__Stored items__.
■ ■ ■ ■
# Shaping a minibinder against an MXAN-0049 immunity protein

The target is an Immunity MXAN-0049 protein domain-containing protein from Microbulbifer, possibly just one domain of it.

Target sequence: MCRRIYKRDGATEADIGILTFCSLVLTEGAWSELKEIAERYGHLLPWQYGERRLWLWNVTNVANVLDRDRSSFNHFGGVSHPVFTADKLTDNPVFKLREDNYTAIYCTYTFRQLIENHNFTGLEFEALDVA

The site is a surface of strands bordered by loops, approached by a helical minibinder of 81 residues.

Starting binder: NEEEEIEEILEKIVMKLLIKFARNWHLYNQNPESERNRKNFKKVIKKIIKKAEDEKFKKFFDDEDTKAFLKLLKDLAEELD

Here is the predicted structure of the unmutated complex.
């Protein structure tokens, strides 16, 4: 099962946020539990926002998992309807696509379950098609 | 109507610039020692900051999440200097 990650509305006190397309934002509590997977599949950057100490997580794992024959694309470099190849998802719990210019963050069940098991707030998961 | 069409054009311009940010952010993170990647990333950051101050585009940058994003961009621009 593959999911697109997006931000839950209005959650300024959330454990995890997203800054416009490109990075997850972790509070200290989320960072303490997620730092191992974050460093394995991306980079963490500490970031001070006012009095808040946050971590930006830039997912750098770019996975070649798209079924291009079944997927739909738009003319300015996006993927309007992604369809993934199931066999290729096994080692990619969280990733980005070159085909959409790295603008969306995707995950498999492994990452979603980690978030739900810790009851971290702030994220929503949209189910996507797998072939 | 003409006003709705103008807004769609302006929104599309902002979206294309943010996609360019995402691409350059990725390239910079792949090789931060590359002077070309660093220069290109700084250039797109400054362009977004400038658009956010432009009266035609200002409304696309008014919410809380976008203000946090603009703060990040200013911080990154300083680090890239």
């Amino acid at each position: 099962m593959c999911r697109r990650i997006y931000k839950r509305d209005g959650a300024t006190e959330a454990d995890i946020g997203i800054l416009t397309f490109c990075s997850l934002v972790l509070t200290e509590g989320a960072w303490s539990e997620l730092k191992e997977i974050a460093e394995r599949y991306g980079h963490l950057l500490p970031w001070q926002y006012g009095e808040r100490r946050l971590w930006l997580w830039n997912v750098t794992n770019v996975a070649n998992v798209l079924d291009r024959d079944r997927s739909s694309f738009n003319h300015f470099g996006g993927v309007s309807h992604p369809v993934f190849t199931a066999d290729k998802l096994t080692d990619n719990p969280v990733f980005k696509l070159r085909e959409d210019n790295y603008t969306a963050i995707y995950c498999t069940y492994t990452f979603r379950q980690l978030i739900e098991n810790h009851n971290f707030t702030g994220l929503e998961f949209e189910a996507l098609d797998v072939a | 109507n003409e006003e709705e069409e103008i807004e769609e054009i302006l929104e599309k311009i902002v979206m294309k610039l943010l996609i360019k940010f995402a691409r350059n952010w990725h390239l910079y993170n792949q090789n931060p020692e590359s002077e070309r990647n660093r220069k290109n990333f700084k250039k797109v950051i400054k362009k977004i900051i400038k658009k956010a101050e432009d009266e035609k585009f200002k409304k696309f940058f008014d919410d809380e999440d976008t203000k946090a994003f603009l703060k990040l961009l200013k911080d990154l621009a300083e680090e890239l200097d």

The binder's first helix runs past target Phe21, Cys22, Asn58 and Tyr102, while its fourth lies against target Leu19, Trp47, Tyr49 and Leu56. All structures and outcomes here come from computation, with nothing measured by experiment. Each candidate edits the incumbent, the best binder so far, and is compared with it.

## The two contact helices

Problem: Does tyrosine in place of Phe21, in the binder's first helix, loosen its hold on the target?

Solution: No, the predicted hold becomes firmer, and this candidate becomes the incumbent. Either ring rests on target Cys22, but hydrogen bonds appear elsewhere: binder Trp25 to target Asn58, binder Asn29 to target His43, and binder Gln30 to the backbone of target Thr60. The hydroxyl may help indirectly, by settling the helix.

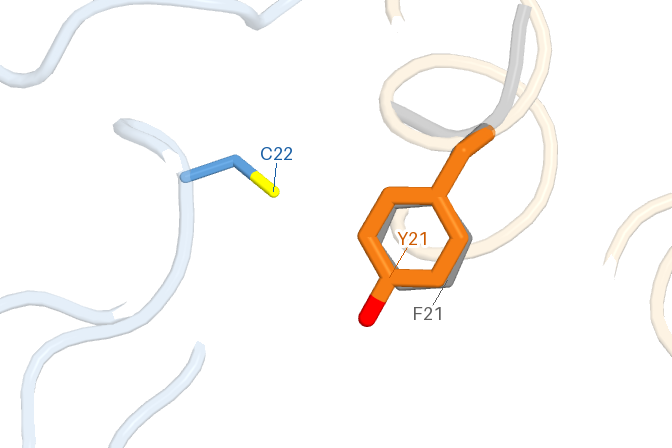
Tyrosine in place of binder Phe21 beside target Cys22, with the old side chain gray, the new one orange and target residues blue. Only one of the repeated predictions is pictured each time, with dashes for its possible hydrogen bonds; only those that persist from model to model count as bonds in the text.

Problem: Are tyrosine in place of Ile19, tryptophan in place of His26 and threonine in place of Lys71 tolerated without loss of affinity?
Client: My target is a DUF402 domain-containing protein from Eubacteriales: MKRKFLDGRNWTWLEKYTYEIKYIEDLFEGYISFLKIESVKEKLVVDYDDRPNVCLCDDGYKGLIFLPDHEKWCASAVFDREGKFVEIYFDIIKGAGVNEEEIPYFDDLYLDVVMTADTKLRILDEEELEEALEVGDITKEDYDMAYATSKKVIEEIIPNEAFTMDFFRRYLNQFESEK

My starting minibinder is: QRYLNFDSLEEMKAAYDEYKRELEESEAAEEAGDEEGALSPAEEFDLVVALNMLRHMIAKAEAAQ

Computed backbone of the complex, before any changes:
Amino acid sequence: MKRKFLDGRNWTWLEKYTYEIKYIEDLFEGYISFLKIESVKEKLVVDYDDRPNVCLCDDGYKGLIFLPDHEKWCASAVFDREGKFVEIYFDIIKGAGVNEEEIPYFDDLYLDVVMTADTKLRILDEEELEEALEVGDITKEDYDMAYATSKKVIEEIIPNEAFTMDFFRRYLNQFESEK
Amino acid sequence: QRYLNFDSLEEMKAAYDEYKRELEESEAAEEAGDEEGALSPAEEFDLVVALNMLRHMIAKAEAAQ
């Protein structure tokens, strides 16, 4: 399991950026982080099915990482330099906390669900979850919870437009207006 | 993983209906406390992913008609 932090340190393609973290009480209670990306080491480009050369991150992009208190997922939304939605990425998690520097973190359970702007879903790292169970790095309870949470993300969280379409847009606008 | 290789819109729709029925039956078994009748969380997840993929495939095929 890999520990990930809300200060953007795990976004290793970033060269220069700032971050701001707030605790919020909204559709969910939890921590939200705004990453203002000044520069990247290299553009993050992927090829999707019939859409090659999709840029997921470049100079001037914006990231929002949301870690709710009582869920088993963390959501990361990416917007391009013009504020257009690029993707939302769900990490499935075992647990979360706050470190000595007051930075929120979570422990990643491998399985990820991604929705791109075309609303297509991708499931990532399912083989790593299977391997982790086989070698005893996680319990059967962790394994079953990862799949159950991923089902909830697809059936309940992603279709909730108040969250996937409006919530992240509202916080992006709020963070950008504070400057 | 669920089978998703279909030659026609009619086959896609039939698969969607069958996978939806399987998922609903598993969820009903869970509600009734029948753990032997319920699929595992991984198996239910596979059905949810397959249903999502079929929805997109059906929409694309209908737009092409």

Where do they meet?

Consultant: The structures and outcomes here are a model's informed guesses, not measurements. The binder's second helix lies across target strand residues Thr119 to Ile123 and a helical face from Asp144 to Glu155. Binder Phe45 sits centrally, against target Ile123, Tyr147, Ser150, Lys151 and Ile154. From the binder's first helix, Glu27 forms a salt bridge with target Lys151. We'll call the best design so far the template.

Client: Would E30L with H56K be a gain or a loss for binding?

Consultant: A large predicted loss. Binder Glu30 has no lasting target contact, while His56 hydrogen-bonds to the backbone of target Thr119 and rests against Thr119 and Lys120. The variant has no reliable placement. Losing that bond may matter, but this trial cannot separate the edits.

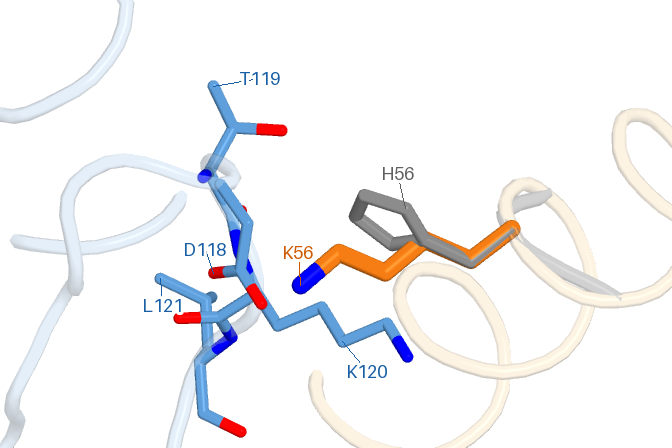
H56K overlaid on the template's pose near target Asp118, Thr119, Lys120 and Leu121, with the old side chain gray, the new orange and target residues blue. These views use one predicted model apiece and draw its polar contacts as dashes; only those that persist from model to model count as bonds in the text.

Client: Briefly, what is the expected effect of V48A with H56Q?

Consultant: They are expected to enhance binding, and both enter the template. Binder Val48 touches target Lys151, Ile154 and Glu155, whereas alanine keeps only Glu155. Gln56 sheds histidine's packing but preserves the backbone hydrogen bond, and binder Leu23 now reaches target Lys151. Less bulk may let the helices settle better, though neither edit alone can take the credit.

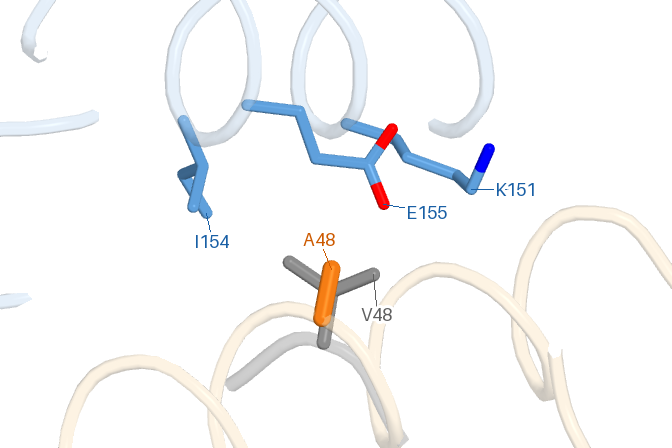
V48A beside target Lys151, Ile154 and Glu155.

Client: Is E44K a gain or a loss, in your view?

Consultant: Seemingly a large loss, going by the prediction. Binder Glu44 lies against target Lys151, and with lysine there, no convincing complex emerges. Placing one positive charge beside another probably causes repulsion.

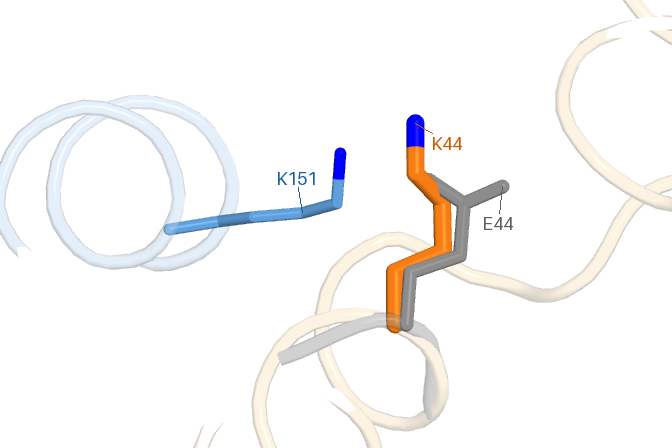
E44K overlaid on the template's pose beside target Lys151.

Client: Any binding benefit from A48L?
■ ■ ■ ■
__ABOUT THIS EXERCISE__.
The answer must consist of each line in the entries above that includes "helix".

__SOLUTION TO THIS PROBLEM__.
The binder's first helix runs past target Phe21, Cys22, Asn58 and Tyr102, while its fourth lies against target Leu19, Trp47, Tyr49 and Leu56. All structures and outcomes here come from computation, with nothing measured by experiment. Each candidate edits the incumbent, the best binder so far, and is compared with it.
Problem: Does tyrosine in place of Phe21, in the binder's first helix, loosen its hold on the target?
Solution: No, the predicted hold becomes firmer, and this candidate becomes the incumbent. Either ring rests on target Cys22, but hydrogen bonds appear elsewhere: binder Trp25 to target Asn58, binder Asn29 to target His43, and binder Gln30 to the backbone of target Thr60. The hydroxyl may help indirectly, by settling the helix.
Consultant: The structures and outcomes here are a model's informed guesses, not measurements. The binder's second helix lies across target strand residues Thr119 to Ile123 and a helical face from Asp144 to Glu155. Binder Phe45 sits centrally, against target Ile123, Tyr147, Ser150, Lys151 and Ile154. From the binder's first helix, Glu27 forms a salt bridge with target Lys151. We'll call the best design so far the template.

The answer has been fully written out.